Andrew Rogers was born in Sussex County, New Jersey, on 1st July, 1828. He worked as a clerk in a hotel and as a school teacher before studying law.

Rogers was admitted to the bar in 1852 and worked as a lawyer in La Fayette and Newton, in New Jersey. A member of the Democratic Party, he was elected to the 38th Congress and took his seat on 4th March, 1863.

In 1865 Rogers was chosen as the only Democratic Party member of the House of Representatives Committee that looked into the assassination of President Abraham Lincoln. Only the chairman, George Boutwell was allowed to look at all the relevant papers and afterwards Rogers accused him of being involved in an attempt to cover-up the role of Edwin M. Stanton in the handling of the case.

Rogers failed to be elected to the 40th Congress and returned to his work as a lawyer. In 1867 he moved to New York City to become counsel for the city in important litigation.

In 1892 Rogers became police commissioner of the city of Denver. Andrew Rogers died in New York City on 22nd May, 1900.

Primary Sources

(1) Andrew J. Rogers, House of Representatives Report into the Assassination of President Abraham Lincoln (1865)

For some reason or reasons not fully stated, the majority of the committee determined to throw in my way every possible impediment. The papers were put away from me, locked in boxes, hidden; and when I asked to see them, I was told that I could not. It was said the interests of the Government required that none should see these papers save and only Mr. Boutwell who was preparing the majority report. Secrecy has surrounded and shrouded, not to say protected every step of these examinations, and even in the committee-room I seemed to be acting with a sort of secret council of inquisition, itself directed by an absent vice-inquisitor, and grand inquisitor too.

(2) Andrew J. Rogers, the only Democratic Party member of the House of Representatives Committee that looked into the assassination of President Abraham Lincoln, issued his own minority report (1865)

I do not say that Judge Holt did himself originate the charges or organize the plot of the perjurers, because I do not know that he did; I merely say that a plot based on the assassination was formed against Davis, Clay, and others, and that the plotters did, and even yet, operate through the Bureau of Military Justice, and that the argument forwarded by Mr.
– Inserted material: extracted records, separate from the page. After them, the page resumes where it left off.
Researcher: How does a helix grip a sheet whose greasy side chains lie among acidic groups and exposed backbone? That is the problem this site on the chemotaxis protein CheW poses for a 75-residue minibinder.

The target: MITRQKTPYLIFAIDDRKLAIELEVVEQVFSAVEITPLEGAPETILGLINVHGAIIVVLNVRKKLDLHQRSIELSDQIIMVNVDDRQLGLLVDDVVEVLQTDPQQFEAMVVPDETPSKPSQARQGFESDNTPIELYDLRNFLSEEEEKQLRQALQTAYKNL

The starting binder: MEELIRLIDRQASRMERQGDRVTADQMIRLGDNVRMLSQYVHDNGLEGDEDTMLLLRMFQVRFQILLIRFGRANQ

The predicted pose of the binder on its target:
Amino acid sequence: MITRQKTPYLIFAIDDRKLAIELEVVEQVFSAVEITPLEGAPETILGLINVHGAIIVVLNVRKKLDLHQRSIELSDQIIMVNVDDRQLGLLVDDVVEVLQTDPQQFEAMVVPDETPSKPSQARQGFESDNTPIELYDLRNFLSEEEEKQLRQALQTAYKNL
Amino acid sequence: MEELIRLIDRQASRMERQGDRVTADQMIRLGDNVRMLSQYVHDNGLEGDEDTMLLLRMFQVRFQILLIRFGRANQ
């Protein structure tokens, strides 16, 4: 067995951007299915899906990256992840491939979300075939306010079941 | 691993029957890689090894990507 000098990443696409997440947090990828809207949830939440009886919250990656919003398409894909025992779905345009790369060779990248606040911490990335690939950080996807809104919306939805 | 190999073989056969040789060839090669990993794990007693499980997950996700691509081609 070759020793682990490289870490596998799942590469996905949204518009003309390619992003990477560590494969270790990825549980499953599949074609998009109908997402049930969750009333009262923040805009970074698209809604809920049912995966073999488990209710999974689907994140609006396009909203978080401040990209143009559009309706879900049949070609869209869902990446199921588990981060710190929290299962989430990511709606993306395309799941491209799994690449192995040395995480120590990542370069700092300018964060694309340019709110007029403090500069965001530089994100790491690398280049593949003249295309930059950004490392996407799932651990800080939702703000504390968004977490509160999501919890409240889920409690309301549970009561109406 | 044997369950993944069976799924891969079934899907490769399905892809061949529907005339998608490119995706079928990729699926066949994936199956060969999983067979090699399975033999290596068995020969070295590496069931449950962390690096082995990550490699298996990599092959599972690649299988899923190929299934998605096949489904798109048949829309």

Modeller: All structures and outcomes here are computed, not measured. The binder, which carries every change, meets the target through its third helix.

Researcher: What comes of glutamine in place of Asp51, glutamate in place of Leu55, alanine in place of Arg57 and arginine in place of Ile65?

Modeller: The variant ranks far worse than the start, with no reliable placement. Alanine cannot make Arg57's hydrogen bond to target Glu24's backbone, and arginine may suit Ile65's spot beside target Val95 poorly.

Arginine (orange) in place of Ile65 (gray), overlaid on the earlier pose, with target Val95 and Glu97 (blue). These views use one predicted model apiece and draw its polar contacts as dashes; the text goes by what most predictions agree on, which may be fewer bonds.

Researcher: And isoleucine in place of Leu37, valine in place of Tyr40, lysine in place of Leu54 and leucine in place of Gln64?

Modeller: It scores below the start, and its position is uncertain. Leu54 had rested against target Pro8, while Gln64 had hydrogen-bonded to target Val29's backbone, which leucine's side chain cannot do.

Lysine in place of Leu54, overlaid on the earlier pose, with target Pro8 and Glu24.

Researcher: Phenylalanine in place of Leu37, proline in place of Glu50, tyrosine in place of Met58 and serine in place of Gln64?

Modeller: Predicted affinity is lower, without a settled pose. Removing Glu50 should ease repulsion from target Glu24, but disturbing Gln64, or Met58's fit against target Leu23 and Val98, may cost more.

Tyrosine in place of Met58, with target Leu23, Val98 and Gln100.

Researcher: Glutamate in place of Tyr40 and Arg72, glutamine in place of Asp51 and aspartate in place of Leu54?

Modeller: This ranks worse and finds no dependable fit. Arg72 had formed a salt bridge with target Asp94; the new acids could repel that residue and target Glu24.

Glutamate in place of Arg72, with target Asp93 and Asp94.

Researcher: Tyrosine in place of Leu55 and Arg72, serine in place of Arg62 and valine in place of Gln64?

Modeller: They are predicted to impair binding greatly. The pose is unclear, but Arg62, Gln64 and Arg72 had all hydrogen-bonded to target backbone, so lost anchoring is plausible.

Holt to the Committee of the Judiciary looked to me like a shield extended over the plotters may be, with a desire to save certain officers of the government from the charge of having been betrayed into the blunders of an excitement, which it was their province to allay or control, not to increase. I believe this was done to hide the disgraceful fact that the assassination of Mr. Lincoln was seized upon as a pretext to hatch charges against a number of historical personages, to blacken their private character, and afford excuse for their trial.